Neither team was hosed in this deal, let's be clear on that. Although some short-sighted thinkers are praising the Colts and condemning the Browns, keep the following in mind.
As Barnwell alluded to, running backs are easily replaceable in the NFL, especially 3.5-yards-per-carry running backs. The injuries Richardson has suffered can't really be used as an excuse either. Fact is, he plays a position with a high injury-prevalence and short shelf life.
Richardson's a talented power runner, but he's not a home run-hitting game-breaker who alters defensive game plans.
Cleveland's current regime simply washed its hands of the old regime's massive mistake of drafting a running back with the No. 3 overall pick.
Not only did Mike Holmgren, Tom Heckert and Co. select a position that rarely represents any semblance of value in the Top 5 in today's pass-happy NFL, they traded their fourth, fifth and seventh-round picks in the 2012 draft to move up one spot to get it.
At this point, it's really not about who the Browns will draft in 2014 because no one knows. Speculation means nothing right now. Joe Banner and Michael Lombardi believe they'll make the correct selections.
They should be applauded for the simple fact that they have positioned themselves wonderfully for 2014 and beyond.
Sure, it stinks this year for Cleveland, and the Browns marketing department will have a tough time selling the 2013 team to fans.

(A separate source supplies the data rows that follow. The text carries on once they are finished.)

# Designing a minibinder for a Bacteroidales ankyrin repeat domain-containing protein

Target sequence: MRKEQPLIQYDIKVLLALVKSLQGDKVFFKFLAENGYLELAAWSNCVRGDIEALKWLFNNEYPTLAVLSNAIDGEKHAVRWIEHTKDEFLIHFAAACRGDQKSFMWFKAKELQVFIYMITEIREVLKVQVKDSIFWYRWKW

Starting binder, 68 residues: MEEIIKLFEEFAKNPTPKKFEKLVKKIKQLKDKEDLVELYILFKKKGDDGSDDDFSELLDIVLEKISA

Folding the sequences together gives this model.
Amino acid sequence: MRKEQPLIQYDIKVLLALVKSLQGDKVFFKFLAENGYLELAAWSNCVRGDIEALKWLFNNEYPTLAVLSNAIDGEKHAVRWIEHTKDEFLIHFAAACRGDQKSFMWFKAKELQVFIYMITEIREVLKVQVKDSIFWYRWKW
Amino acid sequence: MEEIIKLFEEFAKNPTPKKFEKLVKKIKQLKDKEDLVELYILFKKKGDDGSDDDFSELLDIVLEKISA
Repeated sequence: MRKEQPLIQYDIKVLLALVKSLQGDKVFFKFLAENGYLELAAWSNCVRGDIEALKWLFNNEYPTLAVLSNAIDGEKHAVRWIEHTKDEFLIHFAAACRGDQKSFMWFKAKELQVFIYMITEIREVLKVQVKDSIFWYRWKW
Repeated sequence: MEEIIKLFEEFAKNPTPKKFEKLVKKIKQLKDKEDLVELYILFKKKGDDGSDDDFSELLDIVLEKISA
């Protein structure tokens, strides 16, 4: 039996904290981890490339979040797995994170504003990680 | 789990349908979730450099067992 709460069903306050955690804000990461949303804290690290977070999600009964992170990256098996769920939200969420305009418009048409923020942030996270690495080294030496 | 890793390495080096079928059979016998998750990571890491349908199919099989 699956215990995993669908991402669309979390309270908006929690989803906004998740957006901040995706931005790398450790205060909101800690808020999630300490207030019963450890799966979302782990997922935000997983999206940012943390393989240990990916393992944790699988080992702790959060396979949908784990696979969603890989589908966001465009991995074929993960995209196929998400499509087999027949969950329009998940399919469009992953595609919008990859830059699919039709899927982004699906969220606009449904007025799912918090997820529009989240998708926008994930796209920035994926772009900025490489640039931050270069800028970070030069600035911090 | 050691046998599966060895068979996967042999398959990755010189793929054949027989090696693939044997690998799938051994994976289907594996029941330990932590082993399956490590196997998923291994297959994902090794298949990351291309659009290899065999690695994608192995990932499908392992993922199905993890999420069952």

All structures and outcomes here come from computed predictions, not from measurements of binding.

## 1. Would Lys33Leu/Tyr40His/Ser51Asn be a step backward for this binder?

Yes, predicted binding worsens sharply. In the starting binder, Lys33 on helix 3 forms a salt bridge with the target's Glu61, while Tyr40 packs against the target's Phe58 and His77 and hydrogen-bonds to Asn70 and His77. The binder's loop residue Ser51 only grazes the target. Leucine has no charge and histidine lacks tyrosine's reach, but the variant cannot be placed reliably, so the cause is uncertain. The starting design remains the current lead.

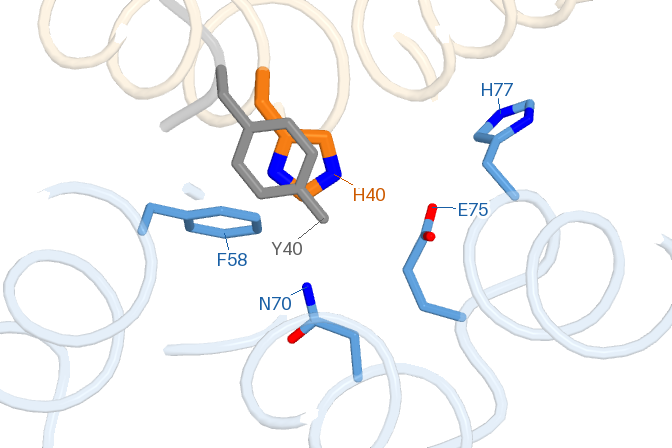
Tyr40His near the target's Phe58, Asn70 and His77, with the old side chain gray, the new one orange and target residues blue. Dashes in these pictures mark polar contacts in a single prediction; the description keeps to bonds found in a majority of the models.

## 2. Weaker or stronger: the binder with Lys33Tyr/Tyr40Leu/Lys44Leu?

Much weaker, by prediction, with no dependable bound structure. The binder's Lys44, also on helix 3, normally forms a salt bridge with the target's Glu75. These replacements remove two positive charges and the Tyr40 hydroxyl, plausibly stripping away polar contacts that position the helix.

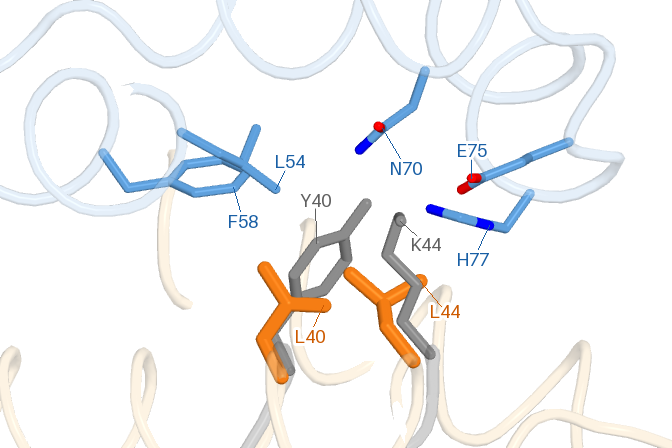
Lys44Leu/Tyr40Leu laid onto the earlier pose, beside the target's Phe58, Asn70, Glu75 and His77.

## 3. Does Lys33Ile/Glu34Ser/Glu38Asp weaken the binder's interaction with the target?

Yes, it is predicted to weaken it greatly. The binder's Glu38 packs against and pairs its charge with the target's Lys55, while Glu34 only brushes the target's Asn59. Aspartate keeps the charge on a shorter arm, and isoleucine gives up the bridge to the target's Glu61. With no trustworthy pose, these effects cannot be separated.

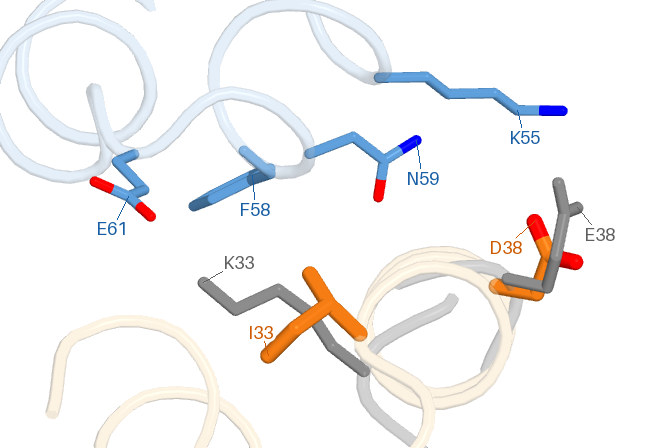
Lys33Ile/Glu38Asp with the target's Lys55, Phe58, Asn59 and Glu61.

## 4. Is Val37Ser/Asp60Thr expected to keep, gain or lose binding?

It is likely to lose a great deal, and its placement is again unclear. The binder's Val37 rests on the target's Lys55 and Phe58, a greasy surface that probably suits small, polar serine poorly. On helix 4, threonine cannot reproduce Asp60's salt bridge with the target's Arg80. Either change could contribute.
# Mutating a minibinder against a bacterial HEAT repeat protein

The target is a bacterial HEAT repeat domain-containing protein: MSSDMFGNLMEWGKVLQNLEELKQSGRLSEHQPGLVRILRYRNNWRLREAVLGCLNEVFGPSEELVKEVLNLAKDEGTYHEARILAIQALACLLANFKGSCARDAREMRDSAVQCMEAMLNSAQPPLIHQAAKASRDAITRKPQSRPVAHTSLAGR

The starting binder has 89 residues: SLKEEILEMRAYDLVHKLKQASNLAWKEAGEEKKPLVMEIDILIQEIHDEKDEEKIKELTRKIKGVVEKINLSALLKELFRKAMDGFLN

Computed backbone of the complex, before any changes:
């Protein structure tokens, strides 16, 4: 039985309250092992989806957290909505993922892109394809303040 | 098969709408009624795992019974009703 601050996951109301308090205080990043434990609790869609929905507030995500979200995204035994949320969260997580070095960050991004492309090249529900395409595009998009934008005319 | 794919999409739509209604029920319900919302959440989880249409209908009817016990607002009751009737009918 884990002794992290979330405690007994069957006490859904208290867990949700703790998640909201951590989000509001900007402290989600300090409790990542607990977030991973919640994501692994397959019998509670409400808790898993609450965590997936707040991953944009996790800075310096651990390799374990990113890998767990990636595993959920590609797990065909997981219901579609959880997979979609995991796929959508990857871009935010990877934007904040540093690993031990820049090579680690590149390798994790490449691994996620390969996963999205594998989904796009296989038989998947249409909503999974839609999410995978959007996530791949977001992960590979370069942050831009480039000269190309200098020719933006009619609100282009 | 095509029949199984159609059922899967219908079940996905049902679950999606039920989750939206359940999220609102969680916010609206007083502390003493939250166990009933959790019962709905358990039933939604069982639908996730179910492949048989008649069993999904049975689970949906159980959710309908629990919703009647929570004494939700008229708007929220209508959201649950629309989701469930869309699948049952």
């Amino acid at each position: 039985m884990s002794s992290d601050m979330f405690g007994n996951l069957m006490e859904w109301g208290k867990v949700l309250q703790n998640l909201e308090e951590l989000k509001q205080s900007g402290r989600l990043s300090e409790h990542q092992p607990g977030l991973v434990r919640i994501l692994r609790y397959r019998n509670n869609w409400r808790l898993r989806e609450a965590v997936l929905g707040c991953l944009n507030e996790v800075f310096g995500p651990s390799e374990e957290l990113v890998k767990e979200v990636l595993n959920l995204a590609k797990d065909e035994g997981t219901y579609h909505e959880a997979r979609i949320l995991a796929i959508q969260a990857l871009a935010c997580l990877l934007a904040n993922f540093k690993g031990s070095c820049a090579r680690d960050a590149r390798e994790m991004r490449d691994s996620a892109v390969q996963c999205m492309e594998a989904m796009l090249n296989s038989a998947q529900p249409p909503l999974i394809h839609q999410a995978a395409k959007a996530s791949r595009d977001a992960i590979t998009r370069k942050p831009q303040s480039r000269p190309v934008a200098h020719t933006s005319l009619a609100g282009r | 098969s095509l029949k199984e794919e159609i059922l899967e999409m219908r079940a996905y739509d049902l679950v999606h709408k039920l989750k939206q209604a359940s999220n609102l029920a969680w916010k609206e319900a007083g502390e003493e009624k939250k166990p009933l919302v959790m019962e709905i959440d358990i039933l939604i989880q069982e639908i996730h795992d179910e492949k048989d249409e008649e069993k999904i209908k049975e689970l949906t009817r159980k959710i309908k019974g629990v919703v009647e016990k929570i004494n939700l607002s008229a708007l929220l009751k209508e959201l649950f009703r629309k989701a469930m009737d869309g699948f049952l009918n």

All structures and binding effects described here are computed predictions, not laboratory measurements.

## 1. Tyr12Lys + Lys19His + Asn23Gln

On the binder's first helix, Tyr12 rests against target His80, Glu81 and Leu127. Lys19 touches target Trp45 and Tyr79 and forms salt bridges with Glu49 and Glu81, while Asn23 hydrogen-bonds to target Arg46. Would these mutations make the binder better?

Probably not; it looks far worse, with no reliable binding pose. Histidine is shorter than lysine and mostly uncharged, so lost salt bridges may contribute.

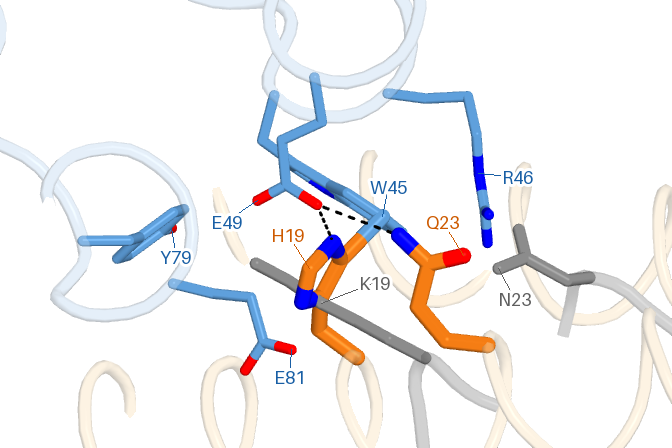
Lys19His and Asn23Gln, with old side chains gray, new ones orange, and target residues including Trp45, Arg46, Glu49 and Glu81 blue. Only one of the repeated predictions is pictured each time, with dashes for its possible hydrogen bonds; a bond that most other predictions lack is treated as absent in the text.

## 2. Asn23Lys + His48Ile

But this trade is more about the missteps made by the last regime in Cleveland—see: Weeden, Brandon too—and how this one is cleaning up the mess while acquiring valuable ammunition in the process.
As for the Colts, if you're looking to be optimistic, they're essentially getting Richardson for their 2014 first-round pick, a selection that'll likely be in the 12-25 range, which is much more reasonable of a draft slot for a running back than No. 3 overall.
Current offensive coordinator Pep Hamilton ran a traditional, power-running offense at Stanford, and Richardson's an ideal runner for that type of attack.
With Andrew Luck, Reggie Wayne and T.Y. Hilton, Richardson won't deal with as many loaded boxes as he did with the Browns. However, one of the gripes about his lack of production in Cleveland revolved around sub-par blocking. Richardson is more elusive than most backs his size, but the Colts offensive line is far from an elite unit.
Who won the trade?
Is Richardson the key player to take Indianapolis to the next step? Eh, maybe. But could a runner with similar production potential have been added in Round 2 or later in 2014? Probably. Heck, maybe he's already on the team—Ahmad Bradshaw—or could have been signed off the street—Willis McGahee.
Either way, the Colts see Richardson as their Edgerrin James and envision Andrew Luck as Peyton Manning. So be it.
It's easy to call the Browns a loser today and for the remainder of what will likely be a disappointing season, one that looked to be lost in the first place. But Cleveland swallowed its pride and made the bold yet judicious choice to give it an opportunity to construct a future winner.